The Caribbean Region covers 132,218 km2 adjacent to the Caribbean Sea, stretching from the Gulf of Urabá in the west to the Guajira Peninsula in the east and including some or all of the departments of Guajira, Bolívar, Atlántico, Cesar, Magdalena, Sucre, Córdoba, Santander and Antioquia.

The region is traversed by a number of rivers heading from the Andean highlands to the sea, including Colombia's principal river, the Magdalena, which disgorges at the main port of Barranquilla. As the area first settled by Europeans, the Caribbean region is also the location of the historic port cities of Santa Marta and Cartagena. However, whilst generally low-lying and humid, the region also includes the Sierra Nevada de Santa Marta mountain range and the Guajira Desert.

==Pacific Region==

The Pacific Region is located on Colombia's western, Pacific coast, and covers an area of 83,170 km2. It extends from the Gulf of Urabá in the north to the border with Ecuador in the south, and includes part of the departments of Nariño, Cauca and Valle de Cauca, and the whole of Chocó Department.

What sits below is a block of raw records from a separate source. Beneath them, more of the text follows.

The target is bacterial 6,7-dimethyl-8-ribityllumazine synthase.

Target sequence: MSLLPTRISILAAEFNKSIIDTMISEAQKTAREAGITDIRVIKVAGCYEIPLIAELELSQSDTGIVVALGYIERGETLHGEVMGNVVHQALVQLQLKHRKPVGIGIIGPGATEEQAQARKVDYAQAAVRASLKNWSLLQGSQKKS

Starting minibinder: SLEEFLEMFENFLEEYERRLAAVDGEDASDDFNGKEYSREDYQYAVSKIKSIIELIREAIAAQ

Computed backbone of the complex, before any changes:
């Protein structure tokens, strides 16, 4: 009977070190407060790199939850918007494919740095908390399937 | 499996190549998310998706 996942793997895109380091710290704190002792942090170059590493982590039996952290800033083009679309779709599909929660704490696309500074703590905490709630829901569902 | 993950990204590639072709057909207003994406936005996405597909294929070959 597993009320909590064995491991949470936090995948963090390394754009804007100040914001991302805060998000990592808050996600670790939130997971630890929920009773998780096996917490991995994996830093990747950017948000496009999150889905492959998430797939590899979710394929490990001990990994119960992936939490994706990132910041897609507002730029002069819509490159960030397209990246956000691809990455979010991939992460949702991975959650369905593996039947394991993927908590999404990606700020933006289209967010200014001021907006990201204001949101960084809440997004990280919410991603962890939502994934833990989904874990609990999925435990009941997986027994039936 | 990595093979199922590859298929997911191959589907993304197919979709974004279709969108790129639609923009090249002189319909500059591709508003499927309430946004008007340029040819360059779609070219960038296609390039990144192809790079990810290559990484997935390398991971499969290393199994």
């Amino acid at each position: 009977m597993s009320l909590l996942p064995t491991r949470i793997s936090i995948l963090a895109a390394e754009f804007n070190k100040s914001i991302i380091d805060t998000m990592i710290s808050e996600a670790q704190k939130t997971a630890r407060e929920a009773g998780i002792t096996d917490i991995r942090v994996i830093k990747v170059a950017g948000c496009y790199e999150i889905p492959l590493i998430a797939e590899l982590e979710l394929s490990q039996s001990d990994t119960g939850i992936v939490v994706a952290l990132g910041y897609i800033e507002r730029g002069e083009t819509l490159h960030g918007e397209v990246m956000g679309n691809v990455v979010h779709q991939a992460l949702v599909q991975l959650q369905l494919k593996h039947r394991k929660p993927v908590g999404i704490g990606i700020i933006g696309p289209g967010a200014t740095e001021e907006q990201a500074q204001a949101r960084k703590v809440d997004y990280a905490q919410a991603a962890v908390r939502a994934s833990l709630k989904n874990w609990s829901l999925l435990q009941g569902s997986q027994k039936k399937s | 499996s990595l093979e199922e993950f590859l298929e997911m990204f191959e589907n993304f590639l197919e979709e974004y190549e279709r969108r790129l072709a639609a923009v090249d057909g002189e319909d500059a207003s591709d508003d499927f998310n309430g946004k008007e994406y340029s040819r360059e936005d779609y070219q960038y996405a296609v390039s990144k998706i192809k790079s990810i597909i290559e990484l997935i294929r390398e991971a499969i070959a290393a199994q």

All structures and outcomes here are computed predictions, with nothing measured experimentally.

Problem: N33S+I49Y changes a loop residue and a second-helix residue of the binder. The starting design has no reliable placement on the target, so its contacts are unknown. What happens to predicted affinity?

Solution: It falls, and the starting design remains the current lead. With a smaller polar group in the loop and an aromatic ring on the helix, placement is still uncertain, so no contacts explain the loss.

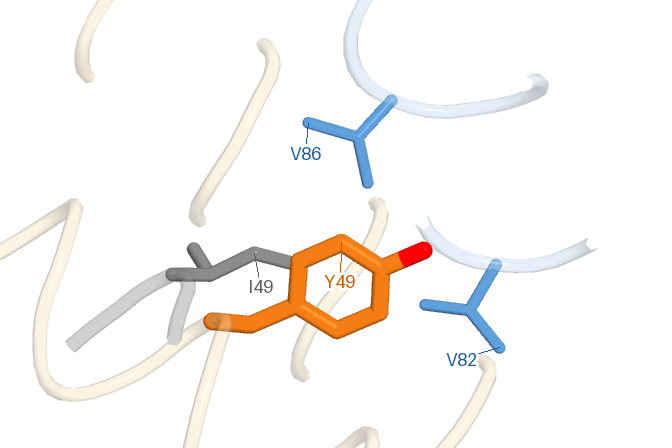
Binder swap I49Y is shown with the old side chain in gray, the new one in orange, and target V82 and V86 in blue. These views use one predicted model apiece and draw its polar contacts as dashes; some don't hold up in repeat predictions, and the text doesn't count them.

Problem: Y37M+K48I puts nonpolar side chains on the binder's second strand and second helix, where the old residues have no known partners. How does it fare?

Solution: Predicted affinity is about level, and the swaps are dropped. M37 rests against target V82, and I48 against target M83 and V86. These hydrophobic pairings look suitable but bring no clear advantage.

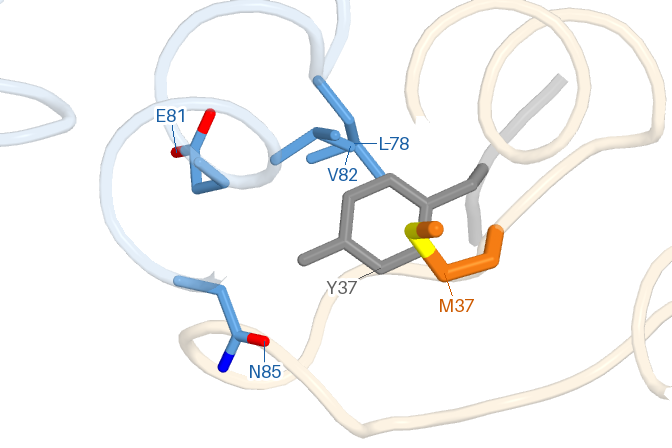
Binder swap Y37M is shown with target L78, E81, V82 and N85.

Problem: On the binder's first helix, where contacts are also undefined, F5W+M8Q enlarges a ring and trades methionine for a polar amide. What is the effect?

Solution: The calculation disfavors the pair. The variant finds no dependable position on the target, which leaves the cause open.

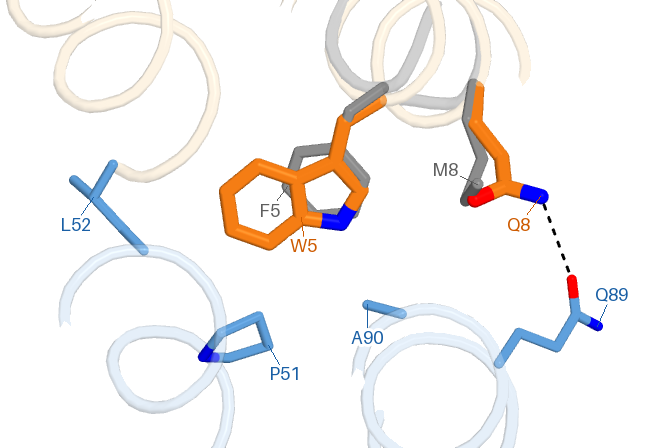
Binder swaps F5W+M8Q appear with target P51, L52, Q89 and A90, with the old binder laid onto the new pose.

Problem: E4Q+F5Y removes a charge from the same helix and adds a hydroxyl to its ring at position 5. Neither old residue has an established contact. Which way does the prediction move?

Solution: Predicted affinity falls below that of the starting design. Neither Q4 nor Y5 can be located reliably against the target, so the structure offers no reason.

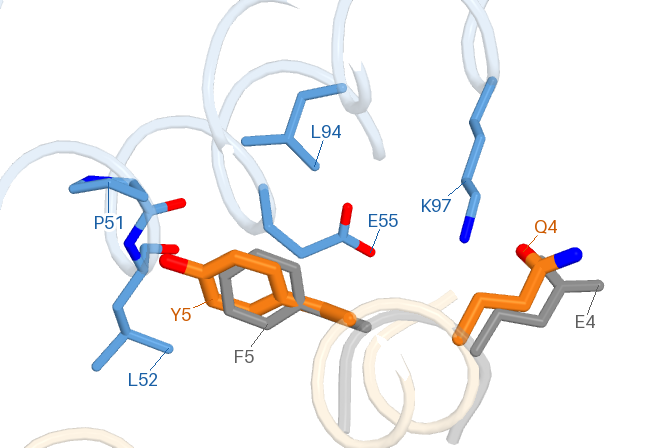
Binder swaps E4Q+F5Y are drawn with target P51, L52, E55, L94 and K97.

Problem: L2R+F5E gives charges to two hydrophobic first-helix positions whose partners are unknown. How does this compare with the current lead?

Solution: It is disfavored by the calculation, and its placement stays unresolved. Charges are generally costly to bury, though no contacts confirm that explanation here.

Its high humidity distinguishes this region. Precipitation is among the highest in the world, with an average of 4000 mm per year and some areas that receive as much as 12000 mm per year. These high levels of precipitation support a number of rivers, including the Atrato River, San Juan River, Patía River, Baudó River and Mira River. The population of the region is mainly Afro-Colombian (it also includes several Indigenous settlements), and the economy is based on mining (gold and platinum), timber, fishing, cattle raising and agriculture (particularly the cultivation of borojo, banana and plantain). Buenaventura is Colombia's main Pacific port.

==Orinoco Region==

Also known as the Oriental Plains from the Spanish Llanos Orientales, the Orinoco Region (Spanish: Región de la Orinoquía) covers most of the area of the departments of Meta, Arauca, Casanare and Vichada. The region is rich in oil and suitable for extensive ranching but sparsely populated.

==Amazon Region==

The Amazon Region is a region in southern Colombia over the Amazon Basin. It comprises the departments of Amazonas, Caquetá, Guainía, Putumayo, Guaviare and Vaupés.

==Insular Region==

The Insular Region is considered by some as a sixth region, comprising those areas outside continental Colombia, including the department of San Andrés y Providencia in the Caribbean Sea and the islands of Malpelo and Gorgona in the Pacific Ocean. However, cultural ties are with the respective coastlines.